2) The display is more brilliant and more color gamut correct than those of competitors.
3) It’s CPU is twice as fast as the 4S. A game demo showed real-time 3D rendering that no other smartphone can compete with.
3) Not only is it LESS fragile than the 4S, but also the aluminum unibody makes it less fragile than any of the competitors’ plastic toys.
How is it possible that you see the opposite. Were you watching the launch of another Android phone instead of the iPhone 5 launch???
You missed Rob’s point, even while quoting it. He said the new iPhone is smaller, less brilliant, slower, more fragile compared to COMPETITORS, not previous versions of the iPhone.
That said…what are we, cavemen? Me hate numbers! Show magic fire again!
Yes, you caveman. ;-)
You obviously didn’t read my comment but just jumped to the conclusion that I wasn’t comparing the iPhone 5 to competitors’ phones. It was, try reading it this time.

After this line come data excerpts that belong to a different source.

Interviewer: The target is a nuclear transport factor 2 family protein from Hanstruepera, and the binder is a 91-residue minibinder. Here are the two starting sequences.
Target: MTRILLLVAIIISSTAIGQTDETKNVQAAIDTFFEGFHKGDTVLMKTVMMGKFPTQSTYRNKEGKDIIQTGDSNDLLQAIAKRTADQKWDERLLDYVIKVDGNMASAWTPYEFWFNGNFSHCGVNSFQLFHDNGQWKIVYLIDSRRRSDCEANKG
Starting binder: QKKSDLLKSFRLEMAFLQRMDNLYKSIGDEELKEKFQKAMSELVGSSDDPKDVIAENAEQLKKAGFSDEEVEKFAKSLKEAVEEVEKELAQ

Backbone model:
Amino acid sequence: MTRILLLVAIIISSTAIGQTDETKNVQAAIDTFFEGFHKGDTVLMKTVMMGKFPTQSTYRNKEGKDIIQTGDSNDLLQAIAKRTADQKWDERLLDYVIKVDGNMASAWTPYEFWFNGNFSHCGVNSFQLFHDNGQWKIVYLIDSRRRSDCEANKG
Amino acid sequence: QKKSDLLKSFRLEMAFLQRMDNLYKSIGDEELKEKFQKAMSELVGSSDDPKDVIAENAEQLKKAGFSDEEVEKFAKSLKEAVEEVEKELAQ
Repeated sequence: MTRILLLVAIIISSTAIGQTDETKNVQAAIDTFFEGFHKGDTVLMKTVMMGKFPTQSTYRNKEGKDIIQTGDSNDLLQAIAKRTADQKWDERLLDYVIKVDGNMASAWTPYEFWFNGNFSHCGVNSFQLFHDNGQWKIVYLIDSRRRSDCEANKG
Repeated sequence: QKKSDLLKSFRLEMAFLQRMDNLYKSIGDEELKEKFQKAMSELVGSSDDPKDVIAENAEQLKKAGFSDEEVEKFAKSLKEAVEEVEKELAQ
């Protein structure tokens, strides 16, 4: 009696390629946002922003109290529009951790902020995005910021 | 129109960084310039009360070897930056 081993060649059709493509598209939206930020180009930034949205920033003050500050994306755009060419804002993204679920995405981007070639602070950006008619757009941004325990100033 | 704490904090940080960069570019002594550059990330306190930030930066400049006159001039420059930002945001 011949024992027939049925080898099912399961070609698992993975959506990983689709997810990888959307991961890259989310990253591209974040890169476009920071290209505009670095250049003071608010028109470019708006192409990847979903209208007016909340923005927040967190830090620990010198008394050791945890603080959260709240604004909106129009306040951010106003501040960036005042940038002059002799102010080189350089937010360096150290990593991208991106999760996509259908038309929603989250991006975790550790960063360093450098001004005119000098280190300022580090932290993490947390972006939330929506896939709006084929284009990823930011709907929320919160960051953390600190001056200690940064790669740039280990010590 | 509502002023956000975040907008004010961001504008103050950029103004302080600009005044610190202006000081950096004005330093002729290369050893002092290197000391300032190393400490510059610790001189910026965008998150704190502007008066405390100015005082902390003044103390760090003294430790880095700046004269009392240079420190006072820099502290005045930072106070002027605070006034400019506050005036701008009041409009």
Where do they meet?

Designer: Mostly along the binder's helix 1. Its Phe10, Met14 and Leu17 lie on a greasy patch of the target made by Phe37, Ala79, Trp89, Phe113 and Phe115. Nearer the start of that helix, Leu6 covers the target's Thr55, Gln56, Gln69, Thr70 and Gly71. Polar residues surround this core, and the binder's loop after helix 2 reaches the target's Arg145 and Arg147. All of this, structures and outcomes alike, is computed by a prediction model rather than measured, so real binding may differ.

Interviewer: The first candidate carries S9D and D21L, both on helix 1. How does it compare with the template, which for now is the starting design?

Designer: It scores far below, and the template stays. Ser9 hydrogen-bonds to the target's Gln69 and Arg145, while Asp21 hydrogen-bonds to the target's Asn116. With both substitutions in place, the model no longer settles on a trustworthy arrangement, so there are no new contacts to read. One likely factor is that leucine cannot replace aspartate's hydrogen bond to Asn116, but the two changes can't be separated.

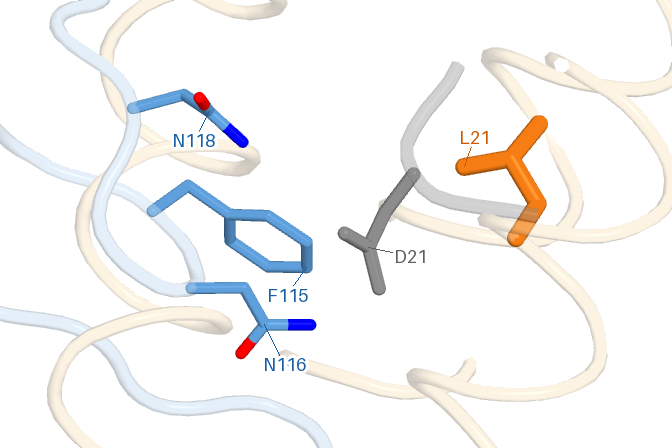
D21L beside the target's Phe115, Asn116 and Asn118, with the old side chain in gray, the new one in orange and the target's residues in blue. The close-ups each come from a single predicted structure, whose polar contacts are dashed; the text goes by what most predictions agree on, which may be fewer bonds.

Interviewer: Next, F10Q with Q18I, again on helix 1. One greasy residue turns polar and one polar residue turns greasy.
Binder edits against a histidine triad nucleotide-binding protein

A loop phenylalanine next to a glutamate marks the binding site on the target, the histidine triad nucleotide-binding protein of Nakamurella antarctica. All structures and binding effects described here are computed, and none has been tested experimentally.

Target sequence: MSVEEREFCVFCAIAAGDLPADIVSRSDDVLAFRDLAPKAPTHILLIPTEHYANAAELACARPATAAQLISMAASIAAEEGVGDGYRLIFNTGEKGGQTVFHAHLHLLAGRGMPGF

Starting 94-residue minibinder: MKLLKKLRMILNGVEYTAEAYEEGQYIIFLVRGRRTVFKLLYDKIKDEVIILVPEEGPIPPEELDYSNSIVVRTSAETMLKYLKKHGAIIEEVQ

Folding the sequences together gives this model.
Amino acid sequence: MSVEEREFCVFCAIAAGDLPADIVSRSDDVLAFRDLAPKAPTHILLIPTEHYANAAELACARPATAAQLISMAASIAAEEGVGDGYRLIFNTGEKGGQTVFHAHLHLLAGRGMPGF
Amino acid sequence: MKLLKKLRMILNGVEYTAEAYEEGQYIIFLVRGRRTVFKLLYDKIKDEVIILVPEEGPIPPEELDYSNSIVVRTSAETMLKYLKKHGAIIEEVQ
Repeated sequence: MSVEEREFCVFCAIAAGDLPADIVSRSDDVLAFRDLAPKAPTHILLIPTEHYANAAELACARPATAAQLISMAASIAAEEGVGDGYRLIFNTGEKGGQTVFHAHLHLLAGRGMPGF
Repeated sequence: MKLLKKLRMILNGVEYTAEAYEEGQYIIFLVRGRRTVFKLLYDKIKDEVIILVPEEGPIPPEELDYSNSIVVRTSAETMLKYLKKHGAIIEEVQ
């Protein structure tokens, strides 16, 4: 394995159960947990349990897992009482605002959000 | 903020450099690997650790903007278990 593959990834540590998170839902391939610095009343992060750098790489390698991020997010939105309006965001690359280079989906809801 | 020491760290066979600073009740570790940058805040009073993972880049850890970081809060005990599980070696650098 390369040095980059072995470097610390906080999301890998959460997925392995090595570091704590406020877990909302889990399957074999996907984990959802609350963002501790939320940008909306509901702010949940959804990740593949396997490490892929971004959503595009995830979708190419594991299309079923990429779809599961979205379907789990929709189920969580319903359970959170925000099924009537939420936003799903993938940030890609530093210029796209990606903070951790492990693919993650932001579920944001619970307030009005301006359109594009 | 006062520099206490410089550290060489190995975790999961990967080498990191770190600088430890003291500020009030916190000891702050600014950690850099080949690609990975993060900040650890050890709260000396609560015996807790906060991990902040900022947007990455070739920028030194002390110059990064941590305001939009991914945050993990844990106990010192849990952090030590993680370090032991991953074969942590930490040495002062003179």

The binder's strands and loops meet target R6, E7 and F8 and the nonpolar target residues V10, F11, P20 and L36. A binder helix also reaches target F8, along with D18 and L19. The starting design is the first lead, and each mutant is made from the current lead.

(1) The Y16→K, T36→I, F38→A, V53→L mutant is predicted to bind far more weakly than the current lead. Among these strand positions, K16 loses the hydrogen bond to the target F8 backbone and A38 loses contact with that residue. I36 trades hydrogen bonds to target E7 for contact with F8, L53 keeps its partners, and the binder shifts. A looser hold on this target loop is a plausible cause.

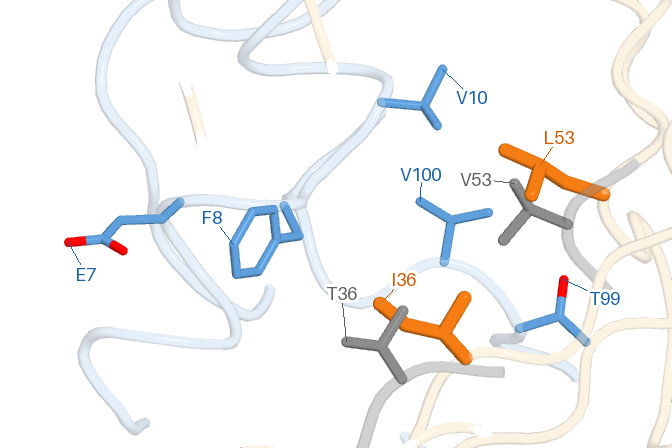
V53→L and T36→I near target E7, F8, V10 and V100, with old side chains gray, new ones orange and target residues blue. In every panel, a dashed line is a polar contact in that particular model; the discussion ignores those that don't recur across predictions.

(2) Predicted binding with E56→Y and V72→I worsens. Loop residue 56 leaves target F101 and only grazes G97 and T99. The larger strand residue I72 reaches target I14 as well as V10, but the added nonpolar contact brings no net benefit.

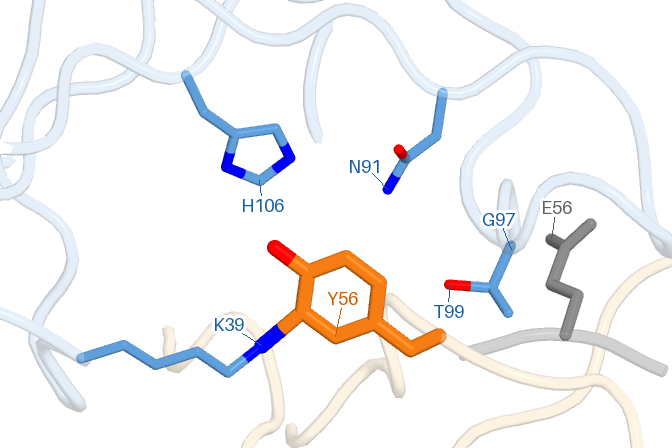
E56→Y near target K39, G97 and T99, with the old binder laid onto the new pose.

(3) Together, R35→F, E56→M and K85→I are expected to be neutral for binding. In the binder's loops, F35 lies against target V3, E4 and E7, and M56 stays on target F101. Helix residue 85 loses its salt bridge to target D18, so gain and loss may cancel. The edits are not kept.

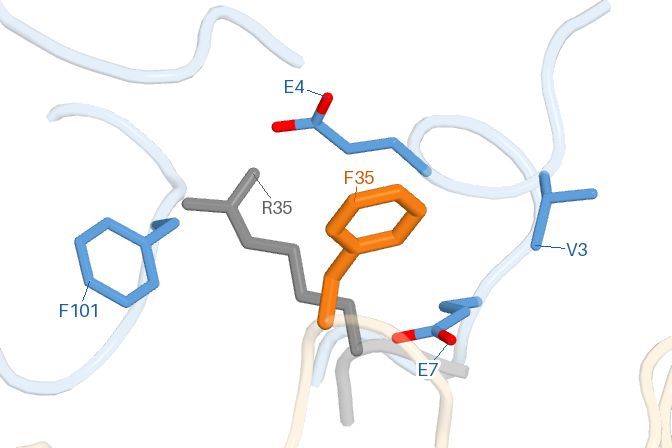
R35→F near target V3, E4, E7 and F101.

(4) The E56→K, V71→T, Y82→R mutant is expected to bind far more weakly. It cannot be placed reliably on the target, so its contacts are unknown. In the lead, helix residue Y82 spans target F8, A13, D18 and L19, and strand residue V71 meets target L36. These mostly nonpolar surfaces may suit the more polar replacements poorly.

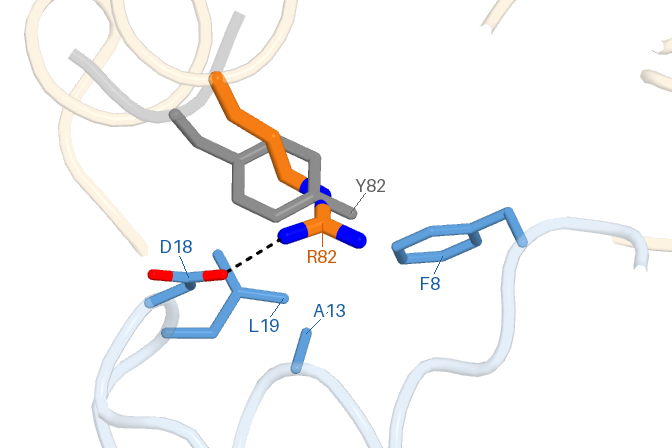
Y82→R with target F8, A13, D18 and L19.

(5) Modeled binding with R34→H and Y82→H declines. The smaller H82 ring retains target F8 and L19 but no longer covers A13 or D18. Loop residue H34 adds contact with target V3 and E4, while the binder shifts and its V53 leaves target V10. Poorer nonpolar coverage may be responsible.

The new iPhone outdoes all other phones in more than the ways I listed. The primary one being the best smartphone user experience there is.
The one thing that you seem to be stuck on is display size in inches… maybe that says something about your insecurities ;-)
Yes, Android has phones that are bigger and heavier, and won’t fit in my pocket. But 5.5″ displays are still too small for a phone, don’t you think? Let’s wait for 6″! No, 7″! No, 8″…
Android phone makers think that the larger and heavier they make their phones, the more you will want to carry it around with you all day.
Here’s a little trick that iPhone users know, but that Android users don’t know. If you hold the iPhone 5′s 4″ display just a little closer to you, it looks just as large as a 5″ display. It works like magic! ;-)
I can remember a time when Apple fans could put up better arguments. Seriously “you hold the screen up closer to you face and it looks bigger just like magic”?!? OMG
lol Rob, yeah it doesn’t take much to be magical to the iPhail crowd… and to viewroyal…Hold it closer? You mean go blind faster? I guess you can do that if you feel like it’s necessary. Good way to justify low quality hardware though. If you want to watch true HD videos, ask your friend to use his Galaxy S3. Apple is in hot water with LTE, so I wouldn’t expect it to stay around much longer. HTC and Samsung already has legal ground. I’d quote the source but all you have to do is google it
OK the video below was funny. Was that you?
No I found it on Google+ :D
That’s funny? Now I know why I don’t find you interesting anymore.